**Exercise requirements:** For the material below, return exactly the lines starting at the line containing "F to E at position 38, overlaid" and ending at the line containing "Structure prediction before", both ends included, and no others.

**Given records:**
· · · ·
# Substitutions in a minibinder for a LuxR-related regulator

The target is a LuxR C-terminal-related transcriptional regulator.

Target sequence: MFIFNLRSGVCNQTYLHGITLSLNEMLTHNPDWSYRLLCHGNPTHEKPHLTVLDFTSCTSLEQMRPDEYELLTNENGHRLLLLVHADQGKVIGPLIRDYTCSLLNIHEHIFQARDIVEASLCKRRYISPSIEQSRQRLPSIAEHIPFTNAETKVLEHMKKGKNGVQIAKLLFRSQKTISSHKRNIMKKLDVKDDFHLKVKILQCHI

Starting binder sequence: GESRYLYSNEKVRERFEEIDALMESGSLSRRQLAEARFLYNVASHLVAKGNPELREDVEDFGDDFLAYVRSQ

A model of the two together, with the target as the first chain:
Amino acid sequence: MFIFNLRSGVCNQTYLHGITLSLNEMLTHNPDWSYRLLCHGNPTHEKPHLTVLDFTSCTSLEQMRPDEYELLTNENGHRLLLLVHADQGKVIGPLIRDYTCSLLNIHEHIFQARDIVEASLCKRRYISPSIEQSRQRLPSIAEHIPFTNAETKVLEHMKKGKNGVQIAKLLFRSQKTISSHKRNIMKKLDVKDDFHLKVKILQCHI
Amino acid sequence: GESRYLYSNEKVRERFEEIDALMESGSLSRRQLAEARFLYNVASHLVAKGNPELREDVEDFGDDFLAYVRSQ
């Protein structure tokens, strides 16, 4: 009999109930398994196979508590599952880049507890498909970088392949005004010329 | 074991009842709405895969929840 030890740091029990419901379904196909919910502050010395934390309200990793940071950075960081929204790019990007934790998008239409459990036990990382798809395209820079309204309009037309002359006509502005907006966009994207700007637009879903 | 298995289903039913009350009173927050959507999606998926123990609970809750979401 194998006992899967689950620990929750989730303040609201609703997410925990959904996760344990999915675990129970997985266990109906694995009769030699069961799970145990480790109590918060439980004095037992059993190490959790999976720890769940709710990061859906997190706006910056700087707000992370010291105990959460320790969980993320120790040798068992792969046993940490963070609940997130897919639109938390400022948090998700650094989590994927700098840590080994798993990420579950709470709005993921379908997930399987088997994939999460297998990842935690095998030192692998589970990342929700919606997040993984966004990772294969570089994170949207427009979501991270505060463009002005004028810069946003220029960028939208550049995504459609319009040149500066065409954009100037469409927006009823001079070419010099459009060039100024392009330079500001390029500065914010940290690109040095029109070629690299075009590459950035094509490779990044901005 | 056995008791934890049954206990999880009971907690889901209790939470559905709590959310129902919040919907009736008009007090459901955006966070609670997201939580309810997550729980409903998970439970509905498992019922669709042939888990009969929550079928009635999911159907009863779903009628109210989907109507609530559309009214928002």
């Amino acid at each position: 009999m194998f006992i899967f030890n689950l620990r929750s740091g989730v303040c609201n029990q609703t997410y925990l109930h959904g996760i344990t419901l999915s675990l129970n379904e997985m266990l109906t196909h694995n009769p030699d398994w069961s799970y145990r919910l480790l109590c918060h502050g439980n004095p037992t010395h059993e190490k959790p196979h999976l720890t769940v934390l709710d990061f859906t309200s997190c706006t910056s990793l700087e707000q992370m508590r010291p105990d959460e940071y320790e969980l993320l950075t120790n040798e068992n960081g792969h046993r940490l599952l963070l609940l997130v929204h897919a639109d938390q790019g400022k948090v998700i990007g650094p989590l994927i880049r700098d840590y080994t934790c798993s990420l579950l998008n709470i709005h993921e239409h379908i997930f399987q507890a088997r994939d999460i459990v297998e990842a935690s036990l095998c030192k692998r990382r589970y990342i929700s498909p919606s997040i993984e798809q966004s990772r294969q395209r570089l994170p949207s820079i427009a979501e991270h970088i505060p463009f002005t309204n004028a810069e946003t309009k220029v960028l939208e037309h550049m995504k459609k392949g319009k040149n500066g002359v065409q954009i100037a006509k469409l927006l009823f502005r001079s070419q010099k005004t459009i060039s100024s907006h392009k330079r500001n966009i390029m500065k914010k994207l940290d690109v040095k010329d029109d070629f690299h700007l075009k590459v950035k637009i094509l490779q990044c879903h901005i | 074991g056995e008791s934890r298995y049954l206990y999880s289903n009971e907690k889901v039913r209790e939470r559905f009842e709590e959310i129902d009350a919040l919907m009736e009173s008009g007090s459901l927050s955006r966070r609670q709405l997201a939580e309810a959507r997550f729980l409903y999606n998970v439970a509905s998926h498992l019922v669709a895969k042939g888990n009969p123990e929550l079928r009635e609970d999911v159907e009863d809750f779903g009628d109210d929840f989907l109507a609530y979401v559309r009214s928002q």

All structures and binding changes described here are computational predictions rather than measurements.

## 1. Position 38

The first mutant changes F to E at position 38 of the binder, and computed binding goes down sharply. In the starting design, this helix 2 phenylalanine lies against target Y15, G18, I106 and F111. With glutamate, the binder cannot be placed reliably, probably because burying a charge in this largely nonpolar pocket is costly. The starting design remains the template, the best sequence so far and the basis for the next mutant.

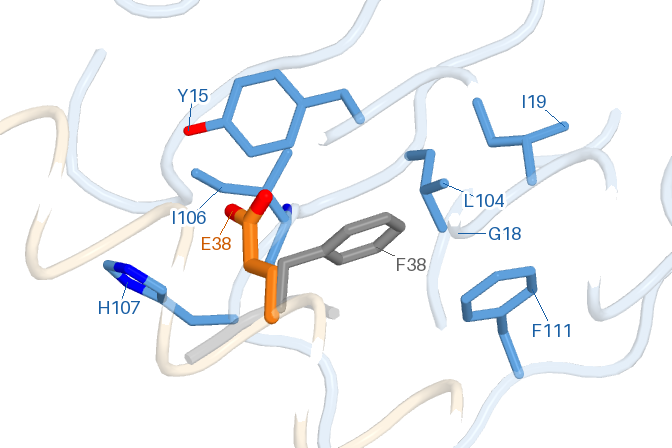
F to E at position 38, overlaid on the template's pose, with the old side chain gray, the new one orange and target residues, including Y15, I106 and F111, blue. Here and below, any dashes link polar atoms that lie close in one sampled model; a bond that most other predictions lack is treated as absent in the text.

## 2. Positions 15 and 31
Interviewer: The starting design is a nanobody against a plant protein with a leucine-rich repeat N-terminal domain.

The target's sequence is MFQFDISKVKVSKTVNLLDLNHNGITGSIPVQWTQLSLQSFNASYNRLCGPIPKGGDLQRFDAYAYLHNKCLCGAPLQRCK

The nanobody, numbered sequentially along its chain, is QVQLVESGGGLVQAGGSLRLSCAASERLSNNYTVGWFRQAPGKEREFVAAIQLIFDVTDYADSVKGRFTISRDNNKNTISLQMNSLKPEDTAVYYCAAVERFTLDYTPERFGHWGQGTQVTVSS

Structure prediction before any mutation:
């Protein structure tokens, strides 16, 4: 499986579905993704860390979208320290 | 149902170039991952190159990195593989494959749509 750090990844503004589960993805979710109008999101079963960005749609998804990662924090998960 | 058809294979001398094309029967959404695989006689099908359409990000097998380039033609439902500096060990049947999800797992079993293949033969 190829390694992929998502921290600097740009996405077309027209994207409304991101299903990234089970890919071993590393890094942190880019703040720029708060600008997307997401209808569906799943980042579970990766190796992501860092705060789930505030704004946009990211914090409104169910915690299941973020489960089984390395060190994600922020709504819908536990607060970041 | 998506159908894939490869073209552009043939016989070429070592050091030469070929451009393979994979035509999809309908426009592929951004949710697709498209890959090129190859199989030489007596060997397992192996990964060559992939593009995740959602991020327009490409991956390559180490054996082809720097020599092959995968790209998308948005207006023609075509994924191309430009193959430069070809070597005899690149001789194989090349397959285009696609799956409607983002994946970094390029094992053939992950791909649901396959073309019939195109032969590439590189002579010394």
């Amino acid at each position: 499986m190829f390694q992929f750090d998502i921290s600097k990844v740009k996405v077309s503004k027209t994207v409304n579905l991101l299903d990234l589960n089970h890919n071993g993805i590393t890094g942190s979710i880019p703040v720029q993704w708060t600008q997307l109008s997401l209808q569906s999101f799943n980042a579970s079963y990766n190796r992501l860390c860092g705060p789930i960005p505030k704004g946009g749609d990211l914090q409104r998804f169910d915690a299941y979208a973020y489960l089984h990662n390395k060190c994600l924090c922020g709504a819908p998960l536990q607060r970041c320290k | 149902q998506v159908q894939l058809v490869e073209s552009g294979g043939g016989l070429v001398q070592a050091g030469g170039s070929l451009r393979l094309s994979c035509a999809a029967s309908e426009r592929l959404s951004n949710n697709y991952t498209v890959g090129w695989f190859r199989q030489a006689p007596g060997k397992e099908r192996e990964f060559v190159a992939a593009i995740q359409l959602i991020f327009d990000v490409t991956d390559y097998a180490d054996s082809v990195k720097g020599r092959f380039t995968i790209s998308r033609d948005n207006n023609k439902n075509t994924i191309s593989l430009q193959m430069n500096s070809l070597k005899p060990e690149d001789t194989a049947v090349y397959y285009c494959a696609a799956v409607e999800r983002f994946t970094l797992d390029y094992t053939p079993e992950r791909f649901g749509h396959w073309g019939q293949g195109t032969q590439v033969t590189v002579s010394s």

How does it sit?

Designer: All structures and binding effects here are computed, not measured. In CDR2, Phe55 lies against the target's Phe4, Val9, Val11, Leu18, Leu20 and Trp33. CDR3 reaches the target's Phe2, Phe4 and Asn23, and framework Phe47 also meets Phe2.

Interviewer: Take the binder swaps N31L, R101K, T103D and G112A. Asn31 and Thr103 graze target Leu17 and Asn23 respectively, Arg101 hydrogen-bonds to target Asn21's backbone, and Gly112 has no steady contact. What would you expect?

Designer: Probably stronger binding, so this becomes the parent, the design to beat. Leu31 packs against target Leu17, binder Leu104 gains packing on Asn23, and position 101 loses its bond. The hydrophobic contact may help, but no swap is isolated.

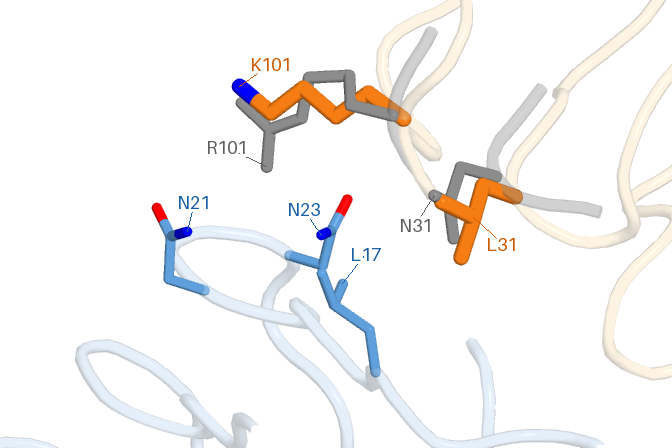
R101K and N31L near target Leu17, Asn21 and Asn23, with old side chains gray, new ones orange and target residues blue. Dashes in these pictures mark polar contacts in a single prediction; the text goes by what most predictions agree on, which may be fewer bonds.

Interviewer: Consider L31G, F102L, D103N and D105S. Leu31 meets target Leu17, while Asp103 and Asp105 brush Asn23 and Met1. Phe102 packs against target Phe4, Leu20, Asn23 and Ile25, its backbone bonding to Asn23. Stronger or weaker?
· · · ·
**Answer to this task:**
F to E at position 38, overlaid on the template's pose, with the old side chain gray, the new one orange and target residues, including Y15, I106 and F111, blue. Here and below, any dashes link polar atoms that lie close in one sampled model; a bond that most other predictions lack is treated as absent in the text.

## 2. Positions 15 and 31
Interviewer: The starting design is a nanobody against a plant protein with a leucine-rich repeat N-terminal domain.

The target's sequence is MFQFDISKVKVSKTVNLLDLNHNGITGSIPVQWTQLSLQSFNASYNRLCGPIPKGGDLQRFDAYAYLHNKCLCGAPLQRCK

The nanobody, numbered sequentially along its chain, is QVQLVESGGGLVQAGGSLRLSCAASERLSNNYTVGWFRQAPGKEREFVAAIQLIFDVTDYADSVKGRFTISRDNNKNTISLQMNSLKPEDTAVYYCAAVERFTLDYTPERFGHWGQGTQVTVSS

Structure prediction before any mutation:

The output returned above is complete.